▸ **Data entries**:

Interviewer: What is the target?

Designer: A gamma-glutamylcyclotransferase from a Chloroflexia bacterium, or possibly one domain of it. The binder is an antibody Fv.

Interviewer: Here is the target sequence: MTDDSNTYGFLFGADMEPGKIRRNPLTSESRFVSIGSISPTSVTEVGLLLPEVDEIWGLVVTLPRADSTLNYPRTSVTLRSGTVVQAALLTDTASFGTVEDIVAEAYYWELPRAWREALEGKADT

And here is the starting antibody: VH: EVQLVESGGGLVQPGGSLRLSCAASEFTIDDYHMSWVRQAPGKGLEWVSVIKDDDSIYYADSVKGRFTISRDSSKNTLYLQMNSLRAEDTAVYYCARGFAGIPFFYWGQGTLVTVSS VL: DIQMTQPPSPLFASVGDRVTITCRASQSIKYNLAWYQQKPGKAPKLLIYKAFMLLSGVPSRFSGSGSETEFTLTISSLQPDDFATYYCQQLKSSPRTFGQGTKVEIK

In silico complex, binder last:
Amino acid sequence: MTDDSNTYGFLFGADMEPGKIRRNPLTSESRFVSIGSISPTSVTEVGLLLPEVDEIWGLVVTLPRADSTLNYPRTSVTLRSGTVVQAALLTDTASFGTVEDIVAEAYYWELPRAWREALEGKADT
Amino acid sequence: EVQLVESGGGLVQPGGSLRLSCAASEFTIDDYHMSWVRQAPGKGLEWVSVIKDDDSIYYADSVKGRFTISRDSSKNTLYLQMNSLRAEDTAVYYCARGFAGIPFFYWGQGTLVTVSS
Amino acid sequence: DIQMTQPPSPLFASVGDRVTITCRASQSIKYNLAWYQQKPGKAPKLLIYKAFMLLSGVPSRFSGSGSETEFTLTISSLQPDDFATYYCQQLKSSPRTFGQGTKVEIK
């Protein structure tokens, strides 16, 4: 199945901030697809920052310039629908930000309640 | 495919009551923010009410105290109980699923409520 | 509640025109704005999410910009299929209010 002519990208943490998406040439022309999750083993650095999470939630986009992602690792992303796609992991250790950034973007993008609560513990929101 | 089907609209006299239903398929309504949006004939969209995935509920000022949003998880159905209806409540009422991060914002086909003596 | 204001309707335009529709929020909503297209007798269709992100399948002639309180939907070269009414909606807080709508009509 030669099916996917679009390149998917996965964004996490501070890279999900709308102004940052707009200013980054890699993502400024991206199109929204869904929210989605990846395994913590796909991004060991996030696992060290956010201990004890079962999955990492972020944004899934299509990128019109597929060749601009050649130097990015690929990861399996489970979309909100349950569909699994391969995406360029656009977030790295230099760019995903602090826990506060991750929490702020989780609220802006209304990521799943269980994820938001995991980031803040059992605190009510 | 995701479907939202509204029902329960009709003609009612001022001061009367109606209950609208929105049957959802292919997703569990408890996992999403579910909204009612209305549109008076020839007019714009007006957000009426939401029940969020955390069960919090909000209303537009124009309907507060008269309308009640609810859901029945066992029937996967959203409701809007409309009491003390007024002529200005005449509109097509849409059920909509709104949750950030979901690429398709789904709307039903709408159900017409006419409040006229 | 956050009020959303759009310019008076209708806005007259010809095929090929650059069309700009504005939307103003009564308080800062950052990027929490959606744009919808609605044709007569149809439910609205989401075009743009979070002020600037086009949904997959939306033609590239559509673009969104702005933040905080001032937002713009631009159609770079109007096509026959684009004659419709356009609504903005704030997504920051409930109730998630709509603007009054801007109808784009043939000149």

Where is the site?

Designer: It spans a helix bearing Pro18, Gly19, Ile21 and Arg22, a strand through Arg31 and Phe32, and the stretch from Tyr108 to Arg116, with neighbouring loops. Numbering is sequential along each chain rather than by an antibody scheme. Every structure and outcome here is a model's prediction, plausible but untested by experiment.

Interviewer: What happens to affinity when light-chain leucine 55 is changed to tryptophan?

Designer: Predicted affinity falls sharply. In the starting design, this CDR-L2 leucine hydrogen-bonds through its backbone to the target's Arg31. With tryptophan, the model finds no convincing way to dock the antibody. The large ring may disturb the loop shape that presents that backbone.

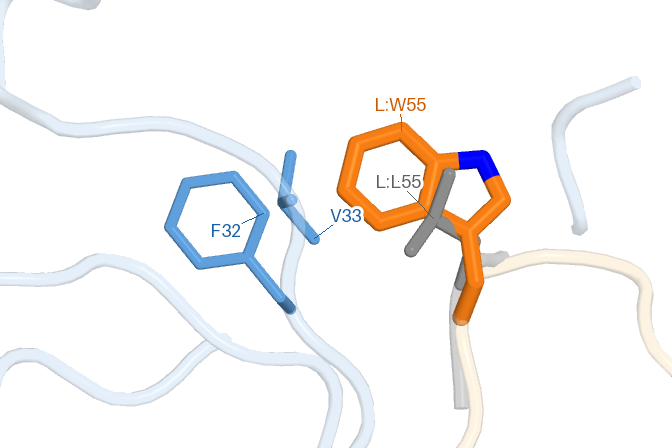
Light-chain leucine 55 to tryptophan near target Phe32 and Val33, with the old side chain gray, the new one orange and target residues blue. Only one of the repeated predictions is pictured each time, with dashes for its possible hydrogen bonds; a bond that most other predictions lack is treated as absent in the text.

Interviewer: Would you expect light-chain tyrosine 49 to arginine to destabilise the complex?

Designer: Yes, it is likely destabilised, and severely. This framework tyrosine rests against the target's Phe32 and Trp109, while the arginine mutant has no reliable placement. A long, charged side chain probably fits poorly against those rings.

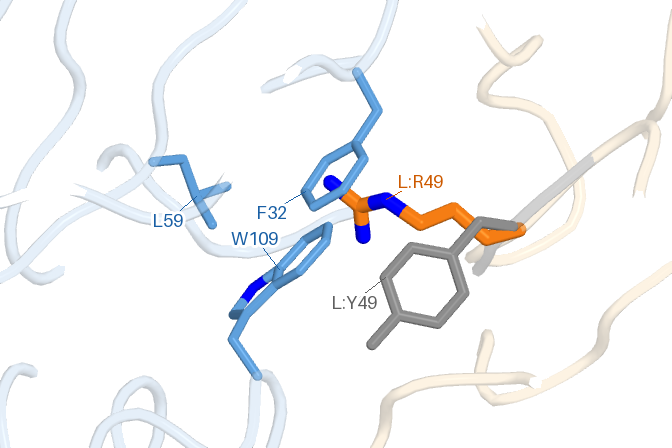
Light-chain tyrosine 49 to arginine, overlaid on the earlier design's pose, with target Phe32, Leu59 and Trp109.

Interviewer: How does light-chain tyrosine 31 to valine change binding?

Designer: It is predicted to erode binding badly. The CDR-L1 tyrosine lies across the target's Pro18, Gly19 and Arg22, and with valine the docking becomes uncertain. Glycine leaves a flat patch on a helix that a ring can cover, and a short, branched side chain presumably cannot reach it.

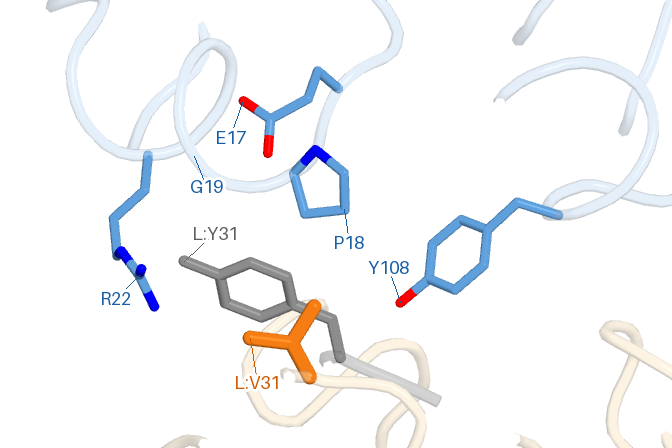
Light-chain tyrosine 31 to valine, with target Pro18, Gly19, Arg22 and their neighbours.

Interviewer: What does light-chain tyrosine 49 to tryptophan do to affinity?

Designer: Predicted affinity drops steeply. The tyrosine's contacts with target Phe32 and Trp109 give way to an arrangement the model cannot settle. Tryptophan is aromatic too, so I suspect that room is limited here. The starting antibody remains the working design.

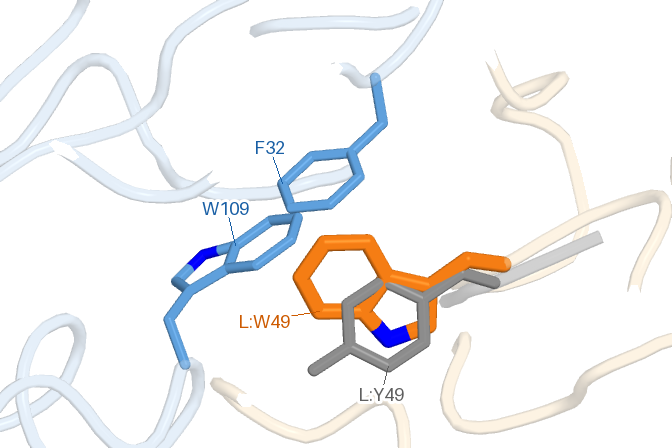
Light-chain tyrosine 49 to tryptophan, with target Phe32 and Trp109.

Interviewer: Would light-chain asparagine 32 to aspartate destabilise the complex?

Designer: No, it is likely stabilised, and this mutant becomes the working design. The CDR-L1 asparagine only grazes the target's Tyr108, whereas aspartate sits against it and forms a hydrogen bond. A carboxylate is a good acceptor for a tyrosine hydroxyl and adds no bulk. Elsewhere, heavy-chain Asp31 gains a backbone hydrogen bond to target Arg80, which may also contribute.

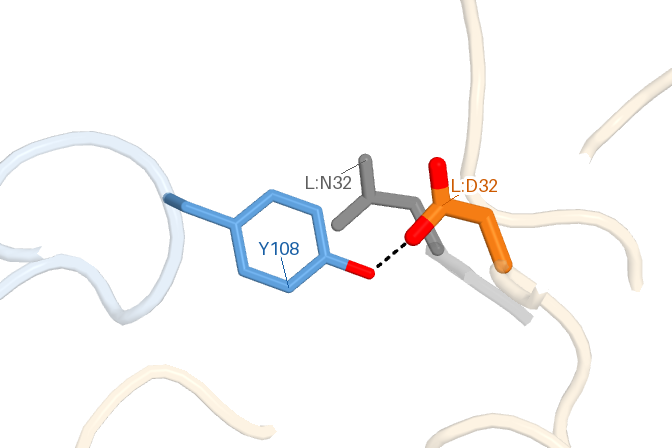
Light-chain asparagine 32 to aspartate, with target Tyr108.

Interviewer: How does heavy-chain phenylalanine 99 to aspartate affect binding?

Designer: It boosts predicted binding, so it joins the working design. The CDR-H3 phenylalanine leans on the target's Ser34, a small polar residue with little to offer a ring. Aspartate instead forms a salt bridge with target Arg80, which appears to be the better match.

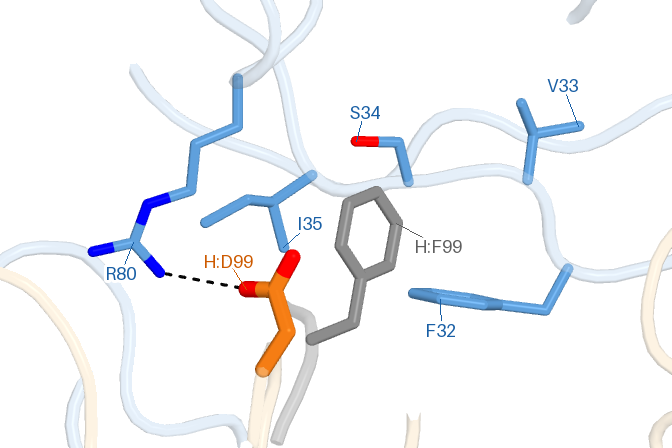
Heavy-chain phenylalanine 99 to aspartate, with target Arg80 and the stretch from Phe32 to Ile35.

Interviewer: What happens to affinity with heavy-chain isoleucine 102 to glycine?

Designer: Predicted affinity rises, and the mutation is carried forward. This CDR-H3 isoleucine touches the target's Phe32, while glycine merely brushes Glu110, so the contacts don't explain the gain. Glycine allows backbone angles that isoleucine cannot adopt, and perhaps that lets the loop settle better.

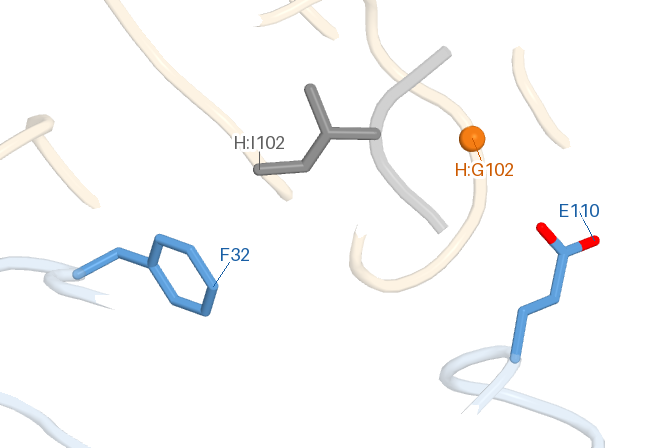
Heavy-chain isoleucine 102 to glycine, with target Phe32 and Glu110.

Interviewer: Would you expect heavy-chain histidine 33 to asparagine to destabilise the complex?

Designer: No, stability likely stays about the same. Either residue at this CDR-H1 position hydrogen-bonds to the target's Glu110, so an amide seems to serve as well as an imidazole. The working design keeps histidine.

▸ **The problem**:
The lines from the one containing "Designer: No, it" through the last line above are to be repeated exactly, and only those. Any pictures must be left out.

▸ **The completed task**:
Designer: No, it is likely stabilised, and this mutant becomes the working design. The CDR-L1 asparagine only grazes the target's Tyr108, whereas aspartate sits against it and forms a hydrogen bond. A carboxylate is a good acceptor for a tyrosine hydroxyl and adds no bulk. Elsewhere, heavy-chain Asp31 gains a backbone hydrogen bond to target Arg80, which may also contribute.

Light-chain asparagine 32 to aspartate, with target Tyr108.

Interviewer: How does heavy-chain phenylalanine 99 to aspartate affect binding?

Designer: It boosts predicted binding, so it joins the working design. The CDR-H3 phenylalanine leans on the target's Ser34, a small polar residue with little to offer a ring. Aspartate instead forms a salt bridge with target Arg80, which appears to be the better match.

Heavy-chain phenylalanine 99 to aspartate, with target Arg80 and the stretch from Phe32 to Ile35.

Interviewer: What happens to affinity with heavy-chain isoleucine 102 to glycine?

Designer: Predicted affinity rises, and the mutation is carried forward. This CDR-H3 isoleucine touches the target's Phe32, while glycine merely brushes Glu110, so the contacts don't explain the gain. Glycine allows backbone angles that isoleucine cannot adopt, and perhaps that lets the loop settle better.

Heavy-chain isoleucine 102 to glycine, with target Phe32 and Glu110.

Interviewer: Would you expect heavy-chain histidine 33 to asparagine to destabilise the complex?

Designer: No, stability likely stays about the same. Either residue at this CDR-H1 position hydrogen-bonds to the target's Glu110, so an amide seems to serve as well as an imidazole. The working design keeps histidine.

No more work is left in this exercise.